In most cases, hemophilia is caused by a lack of factor VIII, one of several proteins that enable blood to solidify, or clot, to plug wounds after injury. Current preventive treatment consists of genetically engineered factor VIII administered by injection, but one quarter of those born with no factor VIII suffer severe immune reactions that render the treatment inactive.
In addition, current treatment costs as much as $200,000 per patient per year. Researchers at the University of Rochester Medical Center have been studying the structure of factor VIII for 20 years, and are making subtle changes in the protein with the goal of offering more effective, less burdensome treatment.
“We set out to design a version of factor VIII that would improve on the naturally-occurring form of the protein,” said Philip Fay, professor in the department of biochemistry at the University of Rochester Medical Center, and the study’s senior author. “A more potent form of factor VIII, one that could treat effectively with a lower dose, would reduce the cost and, potentially, avert immune reactions,” Fay said.
Fay, along with Dr Hironao Wakabayashi, a research assistant professor at the University of Rochester Medical Center and co-inventor, have filed a patent application for the factor VIII redesign used in the published study. Moving forward, Fay’s team will target additional calcium binding sites with the goal of making changes that further increase factor VIII potency.
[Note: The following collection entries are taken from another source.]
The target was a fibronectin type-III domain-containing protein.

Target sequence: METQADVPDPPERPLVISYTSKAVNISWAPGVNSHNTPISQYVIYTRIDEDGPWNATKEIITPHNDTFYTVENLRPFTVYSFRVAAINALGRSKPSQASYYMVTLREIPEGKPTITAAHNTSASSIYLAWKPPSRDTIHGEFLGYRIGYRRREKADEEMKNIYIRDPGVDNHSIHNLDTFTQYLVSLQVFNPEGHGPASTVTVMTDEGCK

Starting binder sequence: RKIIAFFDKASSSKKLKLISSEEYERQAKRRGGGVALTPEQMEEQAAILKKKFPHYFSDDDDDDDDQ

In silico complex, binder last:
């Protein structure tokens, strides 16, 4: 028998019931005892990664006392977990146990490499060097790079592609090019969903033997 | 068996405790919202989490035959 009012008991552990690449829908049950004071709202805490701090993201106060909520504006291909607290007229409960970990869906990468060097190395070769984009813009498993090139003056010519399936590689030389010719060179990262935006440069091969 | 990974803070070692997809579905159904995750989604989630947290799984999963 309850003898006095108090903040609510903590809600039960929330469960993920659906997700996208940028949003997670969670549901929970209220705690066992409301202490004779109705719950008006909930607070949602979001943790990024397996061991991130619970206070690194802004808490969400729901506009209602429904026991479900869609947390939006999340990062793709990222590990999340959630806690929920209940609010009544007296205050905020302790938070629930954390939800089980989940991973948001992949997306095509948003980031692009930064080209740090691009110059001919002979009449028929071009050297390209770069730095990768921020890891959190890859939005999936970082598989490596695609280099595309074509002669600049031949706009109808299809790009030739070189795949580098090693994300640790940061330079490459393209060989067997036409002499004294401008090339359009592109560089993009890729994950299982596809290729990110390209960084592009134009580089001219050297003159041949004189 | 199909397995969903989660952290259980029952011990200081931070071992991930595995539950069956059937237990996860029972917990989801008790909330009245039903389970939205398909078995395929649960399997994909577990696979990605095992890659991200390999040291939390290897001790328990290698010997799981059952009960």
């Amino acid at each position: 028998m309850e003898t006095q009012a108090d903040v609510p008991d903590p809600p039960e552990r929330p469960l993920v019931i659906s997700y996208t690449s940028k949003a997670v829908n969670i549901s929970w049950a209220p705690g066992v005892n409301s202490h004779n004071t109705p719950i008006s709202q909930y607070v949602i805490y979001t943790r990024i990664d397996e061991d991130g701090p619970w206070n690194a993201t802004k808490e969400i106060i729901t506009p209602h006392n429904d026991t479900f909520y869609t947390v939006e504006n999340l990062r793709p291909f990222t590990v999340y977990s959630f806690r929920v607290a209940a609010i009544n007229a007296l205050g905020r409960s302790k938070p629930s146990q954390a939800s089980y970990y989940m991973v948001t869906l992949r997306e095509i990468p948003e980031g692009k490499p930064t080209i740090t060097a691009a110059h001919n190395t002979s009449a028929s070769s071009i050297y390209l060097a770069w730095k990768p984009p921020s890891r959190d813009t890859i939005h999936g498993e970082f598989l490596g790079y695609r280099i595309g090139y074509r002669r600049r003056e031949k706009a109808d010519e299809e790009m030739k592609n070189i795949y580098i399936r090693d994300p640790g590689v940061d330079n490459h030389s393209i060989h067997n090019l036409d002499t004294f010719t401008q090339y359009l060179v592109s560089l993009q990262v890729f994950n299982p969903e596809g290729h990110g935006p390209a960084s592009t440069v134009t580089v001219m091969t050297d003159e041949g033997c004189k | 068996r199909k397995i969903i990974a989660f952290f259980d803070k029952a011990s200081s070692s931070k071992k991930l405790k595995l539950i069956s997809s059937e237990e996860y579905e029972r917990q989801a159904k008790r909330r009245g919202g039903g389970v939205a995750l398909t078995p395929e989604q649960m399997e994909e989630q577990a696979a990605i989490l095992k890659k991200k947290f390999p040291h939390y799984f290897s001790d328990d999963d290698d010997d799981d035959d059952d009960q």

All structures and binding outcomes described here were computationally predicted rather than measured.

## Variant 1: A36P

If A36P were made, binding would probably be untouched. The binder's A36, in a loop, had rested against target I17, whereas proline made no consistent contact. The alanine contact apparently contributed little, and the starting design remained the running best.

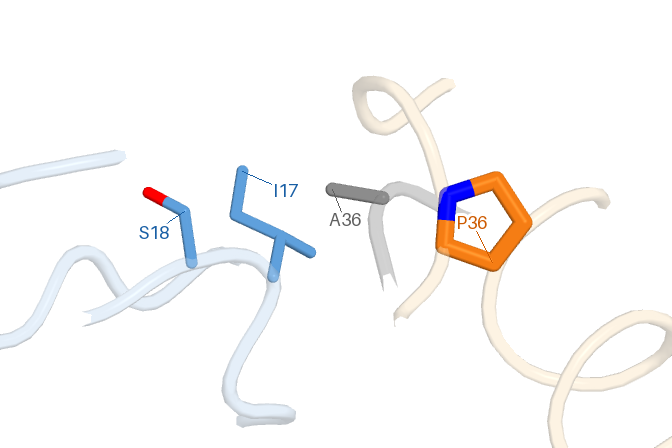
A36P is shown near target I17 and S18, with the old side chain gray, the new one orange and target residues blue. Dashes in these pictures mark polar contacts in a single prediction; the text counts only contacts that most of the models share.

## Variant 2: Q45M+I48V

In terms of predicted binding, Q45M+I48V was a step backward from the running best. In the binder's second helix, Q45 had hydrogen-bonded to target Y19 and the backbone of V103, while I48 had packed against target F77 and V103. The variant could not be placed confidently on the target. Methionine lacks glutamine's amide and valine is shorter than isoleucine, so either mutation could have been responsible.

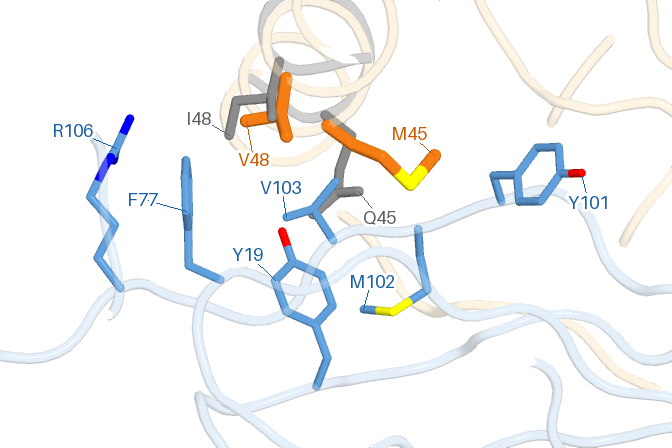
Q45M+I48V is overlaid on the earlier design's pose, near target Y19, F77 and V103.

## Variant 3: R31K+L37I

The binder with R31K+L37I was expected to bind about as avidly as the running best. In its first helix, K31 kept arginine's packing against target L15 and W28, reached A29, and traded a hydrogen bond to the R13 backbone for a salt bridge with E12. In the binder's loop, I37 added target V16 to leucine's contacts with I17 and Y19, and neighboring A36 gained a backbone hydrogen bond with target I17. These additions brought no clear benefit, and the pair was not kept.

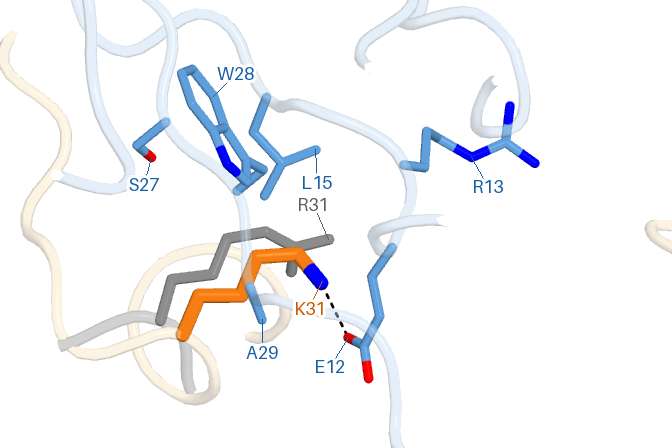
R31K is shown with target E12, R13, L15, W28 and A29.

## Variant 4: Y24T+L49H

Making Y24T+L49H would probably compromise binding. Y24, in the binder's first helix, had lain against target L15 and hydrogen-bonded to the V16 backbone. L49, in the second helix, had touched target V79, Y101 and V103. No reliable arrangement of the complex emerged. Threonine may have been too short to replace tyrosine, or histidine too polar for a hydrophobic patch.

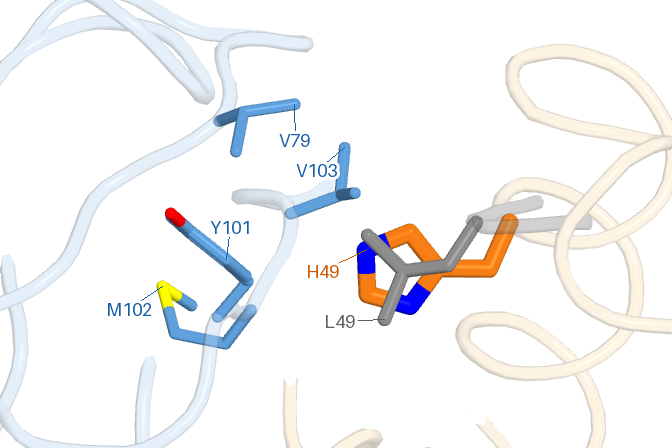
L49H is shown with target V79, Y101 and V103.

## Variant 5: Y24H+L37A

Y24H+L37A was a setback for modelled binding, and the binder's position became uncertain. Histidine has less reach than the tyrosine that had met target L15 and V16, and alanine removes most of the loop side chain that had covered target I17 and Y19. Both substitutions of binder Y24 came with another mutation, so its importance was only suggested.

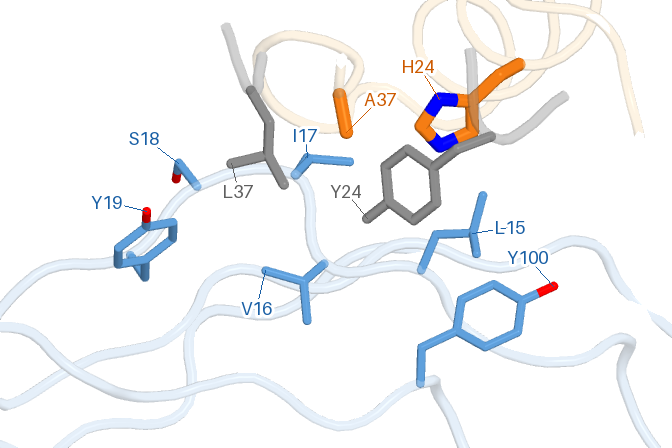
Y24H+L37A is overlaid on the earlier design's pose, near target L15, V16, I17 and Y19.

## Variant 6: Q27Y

“Our goal is to improve upon nature by developing gain-of-function factor VIII proteins that are superior to the factor VIII protein found in healthy individuals,” Fay said. “These more potent forms are not likely to occur naturally since they would theoretically result in excessive clotting, blocked arteries and heart attacks in otherwise healthy people. In patients with hemophilia, however, enhanced clotting is desirable.”